The intriguing words of the poem, “let Him easter in you”, captures another aspect which is that we share in its mystery and victory. We are not spectators at the death and resurrection of Christ. Easter is not for Christ alone but also for us. Easter is shared with us. To have Him “easter in us”, is to be free of sin and its terrible consequences. It is to live for God.

St. Paul in his letter to the Romans puts it this way: “Just as Christ was raised from the dead by the glory of the Father, so too we might walk in the newness of life”. (Romans 6:4). St. Paul is talking about baptism as union with the death and resurrection of Christ. In the water of baptism we are joined to the Easter action of God, dying to sin and rising out of the water to life in Christ.

Easter is God’s activity in us through the Holy Spirit. By it we participate in the power and victory of God over death and life. That power offers us new life and a way out of darkness of self and the darkness outside of self. Let the Easter action of God touch your life and show its power in you.

Easter is a verb as the poet describes it well. It is a state of being for us who are in Christ. If affects how we understand ourselves and what happens to us and even to the world. For example, sickness, troubles, the loss of loved ones, unemployment and mess of the world are not death dealing for those who are in Christ.

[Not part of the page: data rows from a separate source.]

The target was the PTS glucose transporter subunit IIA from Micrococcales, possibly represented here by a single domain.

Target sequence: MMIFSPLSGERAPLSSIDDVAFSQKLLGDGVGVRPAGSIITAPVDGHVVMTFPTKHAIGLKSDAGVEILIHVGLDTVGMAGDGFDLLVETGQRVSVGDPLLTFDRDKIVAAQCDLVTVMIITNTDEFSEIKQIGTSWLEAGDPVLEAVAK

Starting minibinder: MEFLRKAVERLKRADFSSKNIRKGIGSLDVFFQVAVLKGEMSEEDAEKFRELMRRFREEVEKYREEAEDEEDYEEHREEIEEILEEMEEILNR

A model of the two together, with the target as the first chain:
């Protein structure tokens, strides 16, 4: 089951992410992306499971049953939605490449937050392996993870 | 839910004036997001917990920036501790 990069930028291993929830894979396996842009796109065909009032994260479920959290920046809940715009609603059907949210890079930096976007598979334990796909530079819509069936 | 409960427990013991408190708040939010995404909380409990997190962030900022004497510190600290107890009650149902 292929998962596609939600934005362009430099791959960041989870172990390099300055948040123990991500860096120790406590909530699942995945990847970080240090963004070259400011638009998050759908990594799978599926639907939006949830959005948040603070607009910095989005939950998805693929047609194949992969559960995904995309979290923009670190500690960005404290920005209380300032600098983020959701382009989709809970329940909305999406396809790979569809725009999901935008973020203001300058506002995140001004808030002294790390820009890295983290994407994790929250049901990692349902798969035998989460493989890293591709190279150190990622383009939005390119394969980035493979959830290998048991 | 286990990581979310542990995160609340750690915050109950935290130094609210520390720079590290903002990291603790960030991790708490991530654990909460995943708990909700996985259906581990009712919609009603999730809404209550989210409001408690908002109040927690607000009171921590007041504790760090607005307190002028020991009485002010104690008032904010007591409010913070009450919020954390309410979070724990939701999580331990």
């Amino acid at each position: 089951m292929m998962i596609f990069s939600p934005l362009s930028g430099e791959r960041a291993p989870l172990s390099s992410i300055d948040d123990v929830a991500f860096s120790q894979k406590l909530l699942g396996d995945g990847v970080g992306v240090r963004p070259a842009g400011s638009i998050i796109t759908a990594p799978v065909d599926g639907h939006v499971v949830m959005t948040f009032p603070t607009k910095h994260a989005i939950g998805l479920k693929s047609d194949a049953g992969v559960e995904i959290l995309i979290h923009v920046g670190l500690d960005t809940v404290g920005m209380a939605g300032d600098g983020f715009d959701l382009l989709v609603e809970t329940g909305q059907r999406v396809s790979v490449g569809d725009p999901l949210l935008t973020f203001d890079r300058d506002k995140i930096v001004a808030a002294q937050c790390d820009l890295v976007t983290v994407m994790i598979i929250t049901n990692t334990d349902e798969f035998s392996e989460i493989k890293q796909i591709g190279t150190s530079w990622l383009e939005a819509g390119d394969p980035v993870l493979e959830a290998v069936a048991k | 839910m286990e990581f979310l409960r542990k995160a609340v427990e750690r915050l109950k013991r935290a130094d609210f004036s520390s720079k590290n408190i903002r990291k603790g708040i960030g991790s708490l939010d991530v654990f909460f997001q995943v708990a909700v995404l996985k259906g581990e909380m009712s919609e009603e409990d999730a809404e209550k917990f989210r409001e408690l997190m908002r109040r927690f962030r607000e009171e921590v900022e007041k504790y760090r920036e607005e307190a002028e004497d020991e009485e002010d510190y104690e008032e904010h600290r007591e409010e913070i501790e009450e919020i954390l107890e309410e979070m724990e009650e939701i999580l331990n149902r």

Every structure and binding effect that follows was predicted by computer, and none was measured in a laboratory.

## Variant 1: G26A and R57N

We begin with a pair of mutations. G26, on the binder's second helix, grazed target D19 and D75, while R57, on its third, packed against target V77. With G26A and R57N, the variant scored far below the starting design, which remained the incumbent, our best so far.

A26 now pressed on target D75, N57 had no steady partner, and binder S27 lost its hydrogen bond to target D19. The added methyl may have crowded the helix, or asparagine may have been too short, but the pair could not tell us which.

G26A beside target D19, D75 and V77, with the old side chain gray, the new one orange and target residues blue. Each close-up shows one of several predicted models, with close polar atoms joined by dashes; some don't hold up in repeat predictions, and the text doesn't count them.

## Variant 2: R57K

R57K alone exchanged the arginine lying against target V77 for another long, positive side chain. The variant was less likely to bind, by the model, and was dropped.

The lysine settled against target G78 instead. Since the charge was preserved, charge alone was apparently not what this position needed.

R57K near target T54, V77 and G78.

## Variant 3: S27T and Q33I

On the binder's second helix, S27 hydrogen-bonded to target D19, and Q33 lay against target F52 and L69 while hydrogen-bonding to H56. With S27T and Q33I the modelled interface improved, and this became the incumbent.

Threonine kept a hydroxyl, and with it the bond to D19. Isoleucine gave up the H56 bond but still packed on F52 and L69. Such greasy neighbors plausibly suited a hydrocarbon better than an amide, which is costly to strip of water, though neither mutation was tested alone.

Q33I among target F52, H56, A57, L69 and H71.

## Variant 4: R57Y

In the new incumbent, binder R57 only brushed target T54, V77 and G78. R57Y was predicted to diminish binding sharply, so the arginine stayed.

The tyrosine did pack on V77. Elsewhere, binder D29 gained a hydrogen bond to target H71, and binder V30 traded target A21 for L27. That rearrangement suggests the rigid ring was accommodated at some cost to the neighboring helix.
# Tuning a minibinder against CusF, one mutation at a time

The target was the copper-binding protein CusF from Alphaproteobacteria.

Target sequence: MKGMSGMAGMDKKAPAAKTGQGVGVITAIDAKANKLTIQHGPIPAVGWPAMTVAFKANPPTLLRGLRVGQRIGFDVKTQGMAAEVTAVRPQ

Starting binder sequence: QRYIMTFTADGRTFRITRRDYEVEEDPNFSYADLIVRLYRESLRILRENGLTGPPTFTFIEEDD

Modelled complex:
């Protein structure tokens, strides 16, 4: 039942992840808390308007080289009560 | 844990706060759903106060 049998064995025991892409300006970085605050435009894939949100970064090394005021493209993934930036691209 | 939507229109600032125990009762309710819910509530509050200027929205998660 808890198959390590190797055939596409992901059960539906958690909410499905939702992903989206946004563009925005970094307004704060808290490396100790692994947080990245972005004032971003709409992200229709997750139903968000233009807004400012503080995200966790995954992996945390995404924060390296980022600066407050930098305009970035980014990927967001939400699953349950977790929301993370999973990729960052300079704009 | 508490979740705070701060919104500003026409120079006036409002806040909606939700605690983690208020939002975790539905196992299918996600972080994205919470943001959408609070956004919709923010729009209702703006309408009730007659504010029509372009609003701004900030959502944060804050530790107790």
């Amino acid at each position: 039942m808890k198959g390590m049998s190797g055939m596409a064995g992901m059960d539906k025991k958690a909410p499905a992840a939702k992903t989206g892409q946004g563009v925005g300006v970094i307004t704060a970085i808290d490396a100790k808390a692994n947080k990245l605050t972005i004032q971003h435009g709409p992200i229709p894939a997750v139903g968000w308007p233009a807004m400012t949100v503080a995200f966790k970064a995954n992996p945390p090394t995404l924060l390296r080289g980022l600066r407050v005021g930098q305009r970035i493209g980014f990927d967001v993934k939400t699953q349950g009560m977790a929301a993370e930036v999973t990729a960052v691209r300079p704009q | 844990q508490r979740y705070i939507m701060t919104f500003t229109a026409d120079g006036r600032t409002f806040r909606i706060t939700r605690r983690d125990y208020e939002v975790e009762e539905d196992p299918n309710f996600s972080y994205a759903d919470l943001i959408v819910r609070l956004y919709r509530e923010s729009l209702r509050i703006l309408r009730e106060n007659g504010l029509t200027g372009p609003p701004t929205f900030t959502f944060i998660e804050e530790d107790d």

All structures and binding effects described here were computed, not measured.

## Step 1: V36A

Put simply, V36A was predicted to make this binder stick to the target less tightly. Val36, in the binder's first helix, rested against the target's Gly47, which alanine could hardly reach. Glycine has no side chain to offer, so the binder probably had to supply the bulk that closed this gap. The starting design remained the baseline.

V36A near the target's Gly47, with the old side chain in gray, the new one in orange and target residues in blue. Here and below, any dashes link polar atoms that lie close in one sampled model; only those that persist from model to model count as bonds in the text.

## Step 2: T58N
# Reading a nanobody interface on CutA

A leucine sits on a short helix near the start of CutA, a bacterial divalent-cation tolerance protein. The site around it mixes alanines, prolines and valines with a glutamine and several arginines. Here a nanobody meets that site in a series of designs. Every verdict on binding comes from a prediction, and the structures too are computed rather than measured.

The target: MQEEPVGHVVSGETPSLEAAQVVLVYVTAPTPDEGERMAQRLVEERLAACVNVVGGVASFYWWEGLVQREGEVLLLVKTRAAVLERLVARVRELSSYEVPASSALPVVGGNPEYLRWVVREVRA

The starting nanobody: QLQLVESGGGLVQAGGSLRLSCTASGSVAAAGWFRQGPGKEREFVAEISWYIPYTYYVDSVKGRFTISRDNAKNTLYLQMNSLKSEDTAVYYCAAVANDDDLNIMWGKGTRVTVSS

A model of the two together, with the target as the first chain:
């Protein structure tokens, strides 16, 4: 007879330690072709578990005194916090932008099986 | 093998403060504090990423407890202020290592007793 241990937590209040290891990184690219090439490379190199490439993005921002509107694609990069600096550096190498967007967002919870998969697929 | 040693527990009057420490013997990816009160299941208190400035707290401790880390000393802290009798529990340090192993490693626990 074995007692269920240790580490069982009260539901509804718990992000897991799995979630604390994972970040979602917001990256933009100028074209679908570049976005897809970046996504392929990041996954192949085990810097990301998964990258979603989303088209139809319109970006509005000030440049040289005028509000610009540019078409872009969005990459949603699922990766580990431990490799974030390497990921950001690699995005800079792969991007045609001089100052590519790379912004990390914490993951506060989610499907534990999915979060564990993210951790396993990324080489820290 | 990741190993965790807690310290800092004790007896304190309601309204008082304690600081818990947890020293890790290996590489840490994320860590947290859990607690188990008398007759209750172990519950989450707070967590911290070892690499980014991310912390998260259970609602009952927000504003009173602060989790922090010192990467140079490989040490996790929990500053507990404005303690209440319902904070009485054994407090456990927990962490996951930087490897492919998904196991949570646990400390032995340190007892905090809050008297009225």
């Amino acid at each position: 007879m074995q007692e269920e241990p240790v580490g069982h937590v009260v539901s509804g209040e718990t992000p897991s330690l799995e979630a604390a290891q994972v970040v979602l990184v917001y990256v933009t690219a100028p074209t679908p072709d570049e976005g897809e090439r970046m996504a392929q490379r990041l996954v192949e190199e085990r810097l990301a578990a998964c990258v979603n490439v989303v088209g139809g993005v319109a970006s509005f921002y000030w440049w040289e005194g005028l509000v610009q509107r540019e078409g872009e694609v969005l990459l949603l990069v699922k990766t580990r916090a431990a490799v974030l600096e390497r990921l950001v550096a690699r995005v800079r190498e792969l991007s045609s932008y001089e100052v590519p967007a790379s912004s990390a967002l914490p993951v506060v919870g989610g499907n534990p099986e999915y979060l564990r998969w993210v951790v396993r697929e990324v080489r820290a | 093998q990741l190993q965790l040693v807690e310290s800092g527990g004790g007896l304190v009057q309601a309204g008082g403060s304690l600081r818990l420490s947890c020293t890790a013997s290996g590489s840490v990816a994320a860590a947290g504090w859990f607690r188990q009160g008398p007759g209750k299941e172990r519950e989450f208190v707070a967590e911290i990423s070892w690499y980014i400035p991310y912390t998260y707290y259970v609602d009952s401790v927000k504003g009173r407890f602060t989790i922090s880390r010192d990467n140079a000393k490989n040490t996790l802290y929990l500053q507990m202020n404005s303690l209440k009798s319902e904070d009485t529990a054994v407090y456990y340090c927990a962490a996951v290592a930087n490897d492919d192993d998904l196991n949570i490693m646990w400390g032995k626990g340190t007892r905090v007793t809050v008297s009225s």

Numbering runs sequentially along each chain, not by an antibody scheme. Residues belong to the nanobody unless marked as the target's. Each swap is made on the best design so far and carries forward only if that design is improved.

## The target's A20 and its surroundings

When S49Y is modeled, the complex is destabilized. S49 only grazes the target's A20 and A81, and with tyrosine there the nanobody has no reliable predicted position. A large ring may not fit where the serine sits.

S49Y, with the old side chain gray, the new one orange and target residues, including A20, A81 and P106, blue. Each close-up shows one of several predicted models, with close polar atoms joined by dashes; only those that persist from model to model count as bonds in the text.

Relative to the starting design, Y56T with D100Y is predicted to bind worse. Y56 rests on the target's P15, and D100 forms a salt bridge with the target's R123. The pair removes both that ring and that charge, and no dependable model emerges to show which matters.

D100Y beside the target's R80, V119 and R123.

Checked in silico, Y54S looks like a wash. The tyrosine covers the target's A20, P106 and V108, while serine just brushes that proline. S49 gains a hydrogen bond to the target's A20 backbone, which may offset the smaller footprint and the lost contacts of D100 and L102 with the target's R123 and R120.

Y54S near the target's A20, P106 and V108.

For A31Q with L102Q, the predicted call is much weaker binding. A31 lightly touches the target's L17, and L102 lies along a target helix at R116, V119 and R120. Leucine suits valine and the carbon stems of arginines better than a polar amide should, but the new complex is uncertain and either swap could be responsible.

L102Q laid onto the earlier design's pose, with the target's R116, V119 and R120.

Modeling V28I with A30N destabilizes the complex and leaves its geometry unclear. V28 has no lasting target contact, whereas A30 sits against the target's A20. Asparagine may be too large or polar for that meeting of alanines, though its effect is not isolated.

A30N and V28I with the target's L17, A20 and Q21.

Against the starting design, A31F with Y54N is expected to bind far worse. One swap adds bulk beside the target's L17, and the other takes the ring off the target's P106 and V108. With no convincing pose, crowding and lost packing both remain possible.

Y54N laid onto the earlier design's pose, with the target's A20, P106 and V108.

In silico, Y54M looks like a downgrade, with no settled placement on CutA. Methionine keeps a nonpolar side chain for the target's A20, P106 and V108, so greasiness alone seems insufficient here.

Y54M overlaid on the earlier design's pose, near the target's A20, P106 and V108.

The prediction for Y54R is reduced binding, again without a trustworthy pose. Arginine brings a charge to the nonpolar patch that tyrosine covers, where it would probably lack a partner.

Pope Francis in his Easter Sunday homily challenges of “eastering” for Christians in these words:

“That is what we are called to do: to experience the risen Christ and to share the experience with others; to roll away the stone from the tomb where we may have enclosed the Lord, in order to spread his joy in the world. Let us make Jesus, the Living One, rise again from all those tombs in which we have sealed Him. Let us set Him free from the narrow cells in which we have so often imprisoned him. Let us awaken from our peaceful slumber and let Him disturb and inconvenience us. Let us bring Him into our everyday lives: through gestures of peace in these days marked by the horrors of war, through acts of reconciliation amid broken relationships, acts of compassion towards those in need, acts of justice amid situations of inequality and of truth in the midst of lies. And above all, through works of love and fraternity.”

May the Lord, the Risen Christ, easter in you!